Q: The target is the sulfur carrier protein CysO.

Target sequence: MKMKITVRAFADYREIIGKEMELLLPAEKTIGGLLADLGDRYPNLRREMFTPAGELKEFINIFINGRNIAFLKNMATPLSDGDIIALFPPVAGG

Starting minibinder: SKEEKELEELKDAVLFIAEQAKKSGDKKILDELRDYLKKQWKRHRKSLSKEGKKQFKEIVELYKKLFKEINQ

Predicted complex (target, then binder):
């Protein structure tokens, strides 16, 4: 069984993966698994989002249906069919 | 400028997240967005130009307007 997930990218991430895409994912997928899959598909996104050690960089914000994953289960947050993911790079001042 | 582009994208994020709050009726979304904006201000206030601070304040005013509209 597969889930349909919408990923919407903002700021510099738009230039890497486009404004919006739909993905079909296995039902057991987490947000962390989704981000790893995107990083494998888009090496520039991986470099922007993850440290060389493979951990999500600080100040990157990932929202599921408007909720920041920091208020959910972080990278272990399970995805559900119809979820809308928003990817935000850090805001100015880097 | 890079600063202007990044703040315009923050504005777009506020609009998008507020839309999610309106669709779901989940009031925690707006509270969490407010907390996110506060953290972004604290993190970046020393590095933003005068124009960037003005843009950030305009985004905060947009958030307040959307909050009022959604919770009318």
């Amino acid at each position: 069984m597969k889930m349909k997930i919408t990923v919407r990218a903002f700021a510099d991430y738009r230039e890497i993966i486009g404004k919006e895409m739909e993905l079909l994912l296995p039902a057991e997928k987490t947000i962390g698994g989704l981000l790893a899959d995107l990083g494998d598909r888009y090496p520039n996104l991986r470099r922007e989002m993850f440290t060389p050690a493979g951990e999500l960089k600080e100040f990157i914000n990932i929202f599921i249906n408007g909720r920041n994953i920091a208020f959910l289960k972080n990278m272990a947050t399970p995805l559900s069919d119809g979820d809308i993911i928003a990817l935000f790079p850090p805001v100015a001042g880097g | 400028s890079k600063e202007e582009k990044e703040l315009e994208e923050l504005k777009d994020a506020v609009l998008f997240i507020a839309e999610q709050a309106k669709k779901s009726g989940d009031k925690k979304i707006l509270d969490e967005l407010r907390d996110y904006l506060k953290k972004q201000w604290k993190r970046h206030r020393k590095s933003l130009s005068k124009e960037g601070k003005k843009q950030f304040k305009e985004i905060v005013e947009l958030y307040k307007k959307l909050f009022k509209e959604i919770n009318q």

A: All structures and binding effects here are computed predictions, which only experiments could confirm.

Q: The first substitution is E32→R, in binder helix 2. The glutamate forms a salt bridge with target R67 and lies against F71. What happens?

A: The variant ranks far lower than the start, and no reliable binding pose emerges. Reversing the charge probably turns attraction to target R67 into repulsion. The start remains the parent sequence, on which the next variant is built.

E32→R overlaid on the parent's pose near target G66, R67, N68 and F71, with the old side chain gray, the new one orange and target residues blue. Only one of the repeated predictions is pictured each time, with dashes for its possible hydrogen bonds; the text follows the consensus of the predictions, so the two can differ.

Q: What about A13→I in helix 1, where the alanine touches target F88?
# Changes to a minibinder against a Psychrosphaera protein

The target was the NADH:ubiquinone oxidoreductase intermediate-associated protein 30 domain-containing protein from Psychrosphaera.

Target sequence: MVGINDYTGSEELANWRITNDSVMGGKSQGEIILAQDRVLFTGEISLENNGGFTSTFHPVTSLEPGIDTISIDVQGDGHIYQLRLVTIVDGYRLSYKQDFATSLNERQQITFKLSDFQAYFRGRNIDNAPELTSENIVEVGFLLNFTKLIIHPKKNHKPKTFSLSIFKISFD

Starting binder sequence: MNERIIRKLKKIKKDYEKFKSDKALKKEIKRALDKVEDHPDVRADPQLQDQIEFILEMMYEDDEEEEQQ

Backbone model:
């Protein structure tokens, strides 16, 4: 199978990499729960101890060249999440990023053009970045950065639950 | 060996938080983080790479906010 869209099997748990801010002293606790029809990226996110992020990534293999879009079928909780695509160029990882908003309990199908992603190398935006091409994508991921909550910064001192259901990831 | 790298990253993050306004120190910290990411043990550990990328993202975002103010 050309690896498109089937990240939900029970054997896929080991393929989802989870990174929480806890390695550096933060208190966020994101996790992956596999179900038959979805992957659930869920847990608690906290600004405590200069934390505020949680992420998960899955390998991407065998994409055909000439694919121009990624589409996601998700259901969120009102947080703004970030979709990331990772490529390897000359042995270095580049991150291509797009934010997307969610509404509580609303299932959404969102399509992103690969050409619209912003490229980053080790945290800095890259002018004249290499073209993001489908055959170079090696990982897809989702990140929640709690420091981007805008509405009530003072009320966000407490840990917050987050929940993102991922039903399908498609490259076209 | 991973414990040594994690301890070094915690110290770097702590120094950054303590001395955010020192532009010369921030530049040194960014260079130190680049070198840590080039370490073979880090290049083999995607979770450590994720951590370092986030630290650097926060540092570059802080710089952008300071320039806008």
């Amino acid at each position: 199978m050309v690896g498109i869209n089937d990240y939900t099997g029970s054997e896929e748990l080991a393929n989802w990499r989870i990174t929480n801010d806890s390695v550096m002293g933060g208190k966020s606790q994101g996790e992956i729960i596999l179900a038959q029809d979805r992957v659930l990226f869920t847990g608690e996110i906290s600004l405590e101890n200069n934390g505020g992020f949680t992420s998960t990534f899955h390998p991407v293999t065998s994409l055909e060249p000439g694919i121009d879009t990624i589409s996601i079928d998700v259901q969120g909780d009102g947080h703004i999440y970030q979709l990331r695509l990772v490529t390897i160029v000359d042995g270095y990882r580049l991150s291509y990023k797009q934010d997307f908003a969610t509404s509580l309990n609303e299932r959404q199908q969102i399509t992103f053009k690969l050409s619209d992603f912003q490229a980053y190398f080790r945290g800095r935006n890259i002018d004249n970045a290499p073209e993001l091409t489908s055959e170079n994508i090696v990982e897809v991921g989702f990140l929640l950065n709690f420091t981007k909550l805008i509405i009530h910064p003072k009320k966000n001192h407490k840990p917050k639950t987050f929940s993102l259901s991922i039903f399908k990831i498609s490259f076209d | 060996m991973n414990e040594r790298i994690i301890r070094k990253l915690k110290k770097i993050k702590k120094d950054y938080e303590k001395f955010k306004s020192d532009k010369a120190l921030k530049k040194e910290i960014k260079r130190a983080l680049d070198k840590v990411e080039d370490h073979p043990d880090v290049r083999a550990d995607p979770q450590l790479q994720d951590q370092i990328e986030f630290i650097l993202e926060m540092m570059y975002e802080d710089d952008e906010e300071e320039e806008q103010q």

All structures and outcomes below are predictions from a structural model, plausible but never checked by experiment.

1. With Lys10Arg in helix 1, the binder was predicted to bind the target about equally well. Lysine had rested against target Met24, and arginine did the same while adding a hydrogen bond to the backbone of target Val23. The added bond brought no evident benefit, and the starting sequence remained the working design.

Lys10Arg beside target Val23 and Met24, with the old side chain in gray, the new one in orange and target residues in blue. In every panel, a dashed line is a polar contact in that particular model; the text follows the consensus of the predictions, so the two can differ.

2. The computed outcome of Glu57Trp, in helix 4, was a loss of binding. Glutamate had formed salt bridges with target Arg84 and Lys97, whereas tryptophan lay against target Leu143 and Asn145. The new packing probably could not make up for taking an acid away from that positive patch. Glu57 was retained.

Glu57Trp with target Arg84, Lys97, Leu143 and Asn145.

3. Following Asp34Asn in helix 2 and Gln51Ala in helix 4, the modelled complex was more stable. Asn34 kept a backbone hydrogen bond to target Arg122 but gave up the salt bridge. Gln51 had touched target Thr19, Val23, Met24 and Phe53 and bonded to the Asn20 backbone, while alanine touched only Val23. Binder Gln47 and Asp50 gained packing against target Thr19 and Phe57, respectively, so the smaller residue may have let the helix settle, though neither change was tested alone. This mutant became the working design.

____

__Work required__. From the data above, copy each line that has the string "probably".

__The answer__.
A: The variant ranks far lower than the start, and no reliable binding pose emerges. Reversing the charge probably turns attraction to target R67 into repulsion. The start remains the parent sequence, on which the next variant is built.
2. The computed outcome of Glu57Trp, in helix 4, was a loss of binding. Glutamate had formed salt bridges with target Arg84 and Lys97, whereas tryptophan lay against target Leu143 and Asn145. The new packing probably could not make up for taking an acid away from that positive patch. Glu57 was retained.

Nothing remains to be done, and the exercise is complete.